_Task to carry out_
Write each of the records out again exactly.

(Extracted records)
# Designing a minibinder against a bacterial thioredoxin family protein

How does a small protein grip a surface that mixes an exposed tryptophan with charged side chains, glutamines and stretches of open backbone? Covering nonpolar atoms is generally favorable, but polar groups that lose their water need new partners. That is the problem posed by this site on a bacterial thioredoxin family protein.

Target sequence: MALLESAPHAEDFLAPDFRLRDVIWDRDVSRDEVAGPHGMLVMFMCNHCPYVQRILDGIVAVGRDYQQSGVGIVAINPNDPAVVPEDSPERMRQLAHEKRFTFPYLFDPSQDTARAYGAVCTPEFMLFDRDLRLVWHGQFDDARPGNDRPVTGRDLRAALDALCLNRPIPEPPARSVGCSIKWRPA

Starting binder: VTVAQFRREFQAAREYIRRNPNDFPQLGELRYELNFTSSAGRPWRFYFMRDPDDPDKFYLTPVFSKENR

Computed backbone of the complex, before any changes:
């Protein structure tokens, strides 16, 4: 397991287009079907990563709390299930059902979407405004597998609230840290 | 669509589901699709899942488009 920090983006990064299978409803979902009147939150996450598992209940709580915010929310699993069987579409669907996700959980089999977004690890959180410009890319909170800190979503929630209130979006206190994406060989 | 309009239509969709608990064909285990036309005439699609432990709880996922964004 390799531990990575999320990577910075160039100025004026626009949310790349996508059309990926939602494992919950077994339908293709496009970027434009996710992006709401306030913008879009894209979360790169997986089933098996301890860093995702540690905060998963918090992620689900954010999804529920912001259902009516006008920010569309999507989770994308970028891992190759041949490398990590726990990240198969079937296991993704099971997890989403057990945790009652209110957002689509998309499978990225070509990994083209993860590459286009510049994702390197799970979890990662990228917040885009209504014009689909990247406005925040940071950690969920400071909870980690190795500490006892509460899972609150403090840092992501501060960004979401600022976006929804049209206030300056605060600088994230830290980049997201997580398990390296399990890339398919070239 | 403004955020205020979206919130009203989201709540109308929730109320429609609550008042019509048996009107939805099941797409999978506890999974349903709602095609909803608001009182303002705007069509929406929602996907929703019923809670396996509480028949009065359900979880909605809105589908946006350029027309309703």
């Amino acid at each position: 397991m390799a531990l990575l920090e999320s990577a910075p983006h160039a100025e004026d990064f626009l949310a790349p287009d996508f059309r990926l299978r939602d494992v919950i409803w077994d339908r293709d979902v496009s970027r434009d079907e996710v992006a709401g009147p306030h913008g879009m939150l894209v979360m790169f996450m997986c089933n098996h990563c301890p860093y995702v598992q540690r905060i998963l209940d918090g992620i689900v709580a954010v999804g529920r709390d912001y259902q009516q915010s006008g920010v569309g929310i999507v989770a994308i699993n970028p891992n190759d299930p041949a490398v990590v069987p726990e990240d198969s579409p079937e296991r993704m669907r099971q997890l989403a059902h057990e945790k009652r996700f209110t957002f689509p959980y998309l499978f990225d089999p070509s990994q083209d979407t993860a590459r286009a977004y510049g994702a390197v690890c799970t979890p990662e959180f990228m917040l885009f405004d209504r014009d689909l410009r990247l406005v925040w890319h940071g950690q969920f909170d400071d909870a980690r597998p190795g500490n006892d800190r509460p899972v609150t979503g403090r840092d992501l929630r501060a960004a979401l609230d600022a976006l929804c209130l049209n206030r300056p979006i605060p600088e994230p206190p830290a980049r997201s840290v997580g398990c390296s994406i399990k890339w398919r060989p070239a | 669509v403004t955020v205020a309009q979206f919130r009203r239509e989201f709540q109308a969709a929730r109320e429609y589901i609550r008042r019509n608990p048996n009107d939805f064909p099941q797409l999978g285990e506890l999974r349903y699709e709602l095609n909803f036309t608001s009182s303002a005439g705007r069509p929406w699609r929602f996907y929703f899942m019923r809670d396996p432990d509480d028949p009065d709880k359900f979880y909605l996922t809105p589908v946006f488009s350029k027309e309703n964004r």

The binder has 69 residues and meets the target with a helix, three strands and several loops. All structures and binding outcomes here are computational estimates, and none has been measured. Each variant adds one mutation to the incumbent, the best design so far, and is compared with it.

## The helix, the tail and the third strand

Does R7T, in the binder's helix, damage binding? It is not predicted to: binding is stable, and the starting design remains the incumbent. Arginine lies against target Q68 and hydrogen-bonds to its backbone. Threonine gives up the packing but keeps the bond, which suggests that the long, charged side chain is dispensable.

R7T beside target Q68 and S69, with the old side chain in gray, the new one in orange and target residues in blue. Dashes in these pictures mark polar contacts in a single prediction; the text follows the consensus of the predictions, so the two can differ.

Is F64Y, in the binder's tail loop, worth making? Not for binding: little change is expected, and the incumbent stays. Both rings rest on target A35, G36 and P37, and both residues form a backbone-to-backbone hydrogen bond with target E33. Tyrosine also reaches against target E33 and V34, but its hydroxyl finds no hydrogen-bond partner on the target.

_Solution to this task_
# Designing a minibinder against a bacterial thioredoxin family protein

How does a small protein grip a surface that mixes an exposed tryptophan with charged side chains, glutamines and stretches of open backbone? Covering nonpolar atoms is generally favorable, but polar groups that lose their water need new partners. That is the problem posed by this site on a bacterial thioredoxin family protein.

Target sequence: MALLESAPHAEDFLAPDFRLRDVIWDRDVSRDEVAGPHGMLVMFMCNHCPYVQRILDGIVAVGRDYQQSGVGIVAINPNDPAVVPEDSPERMRQLAHEKRFTFPYLFDPSQDTARAYGAVCTPEFMLFDRDLRLVWHGQFDDARPGNDRPVTGRDLRAALDALCLNRPIPEPPARSVGCSIKWRPA

Starting binder: VTVAQFRREFQAAREYIRRNPNDFPQLGELRYELNFTSSAGRPWRFYFMRDPDDPDKFYLTPVFSKENR

Computed backbone of the complex, before any changes:
């Protein structure tokens, strides 16, 4: 397991287009079907990563709390299930059902979407405004597998609230840290 | 669509589901699709899942488009 920090983006990064299978409803979902009147939150996450598992209940709580915010929310699993069987579409669907996700959980089999977004690890959180410009890319909170800190979503929630209130979006206190994406060989 | 309009239509969709608990064909285990036309005439699609432990709880996922964004 390799531990990575999320990577910075160039100025004026626009949310790349996508059309990926939602494992919950077994339908293709496009970027434009996710992006709401306030913008879009894209979360790169997986089933098996301890860093995702540690905060998963918090992620689900954010999804529920912001259902009516006008920010569309999507989770994308970028891992190759041949490398990590726990990240198969079937296991993704099971997890989403057990945790009652209110957002689509998309499978990225070509990994083209993860590459286009510049994702390197799970979890990662990228917040885009209504014009689909990247406005925040940071950690969920400071909870980690190795500490006892509460899972609150403090840092992501501060960004979401600022976006929804049209206030300056605060600088994230830290980049997201997580398990390296399990890339398919070239 | 403004955020205020979206919130009203989201709540109308929730109320429609609550008042019509048996009107939805099941797409999978506890999974349903709602095609909803608001009182303002705007069509929406929602996907929703019923809670396996509480028949009065359900979880909605809105589908946006350029027309309703």
């Amino acid at each position: 397991m390799a531990l990575l920090e999320s990577a910075p983006h160039a100025e004026d990064f626009l949310a790349p287009d996508f059309r990926l299978r939602d494992v919950i409803w077994d339908r293709d979902v496009s970027r434009d079907e996710v992006a709401g009147p306030h913008g879009m939150l894209v979360m790169f996450m997986c089933n098996h990563c301890p860093y995702v598992q540690r905060i998963l209940d918090g992620i689900v709580a954010v999804g529920r709390d912001y259902q009516q915010s006008g920010v569309g929310i999507v989770a994308i699993n970028p891992n190759d299930p041949a490398v990590v069987p726990e990240d198969s579409p079937e296991r993704m669907r099971q997890l989403a059902h057990e945790k009652r996700f209110t957002f689509p959980y998309l499978f990225d089999p070509s990994q083209d979407t993860a590459r286009a977004y510049g994702a390197v690890c799970t979890p990662e959180f990228m917040l885009f405004d209504r014009d689909l410009r990247l406005v925040w890319h940071g950690q969920f909170d400071d909870a980690r597998p190795g500490n006892d800190r509460p899972v609150t979503g403090r840092d992501l929630r501060a960004a979401l609230d600022a976006l929804c209130l049209n206030r300056p979006i605060p600088e994230p206190p830290a980049r997201s840290v997580g398990c390296s994406i399990k890339w398919r060989p070239a | 669509v403004t955020v205020a309009q979206f919130r009203r239509e989201f709540q109308a969709a929730r109320e429609y589901i609550r008042r019509n608990p048996n009107d939805f064909p099941q797409l999978g285990e506890l999974r349903y699709e709602l095609n909803f036309t608001s009182s303002a005439g705007r069509p929406w699609r929602f996907y929703f899942m019923r809670d396996p432990d509480d028949p009065d709880k359900f979880y909605l996922t809105p589908v946006f488009s350029k027309e309703n964004r």

The binder has 69 residues and meets the target with a helix, three strands and several loops. All structures and binding outcomes here are computational estimates, and none has been measured. Each variant adds one mutation to the incumbent, the best design so far, and is compared with it.

## The helix, the tail and the third strand

Does R7T, in the binder's helix, damage binding? It is not predicted to: binding is stable, and the starting design remains the incumbent. Arginine lies against target Q68 and hydrogen-bonds to its backbone. Threonine gives up the packing but keeps the bond, which suggests that the long, charged side chain is dispensable.

R7T beside target Q68 and S69, with the old side chain in gray, the new one in orange and target residues in blue. Dashes in these pictures mark polar contacts in a single prediction; the text follows the consensus of the predictions, so the two can differ.

Is F64Y, in the binder's tail loop, worth making? Not for binding: little change is expected, and the incumbent stays. Both rings rest on target A35, G36 and P37, and both residues form a backbone-to-backbone hydrogen bond with target E33. Tyrosine also reaches against target E33 and V34, but its hydroxyl finds no hydrogen-bond partner on the target.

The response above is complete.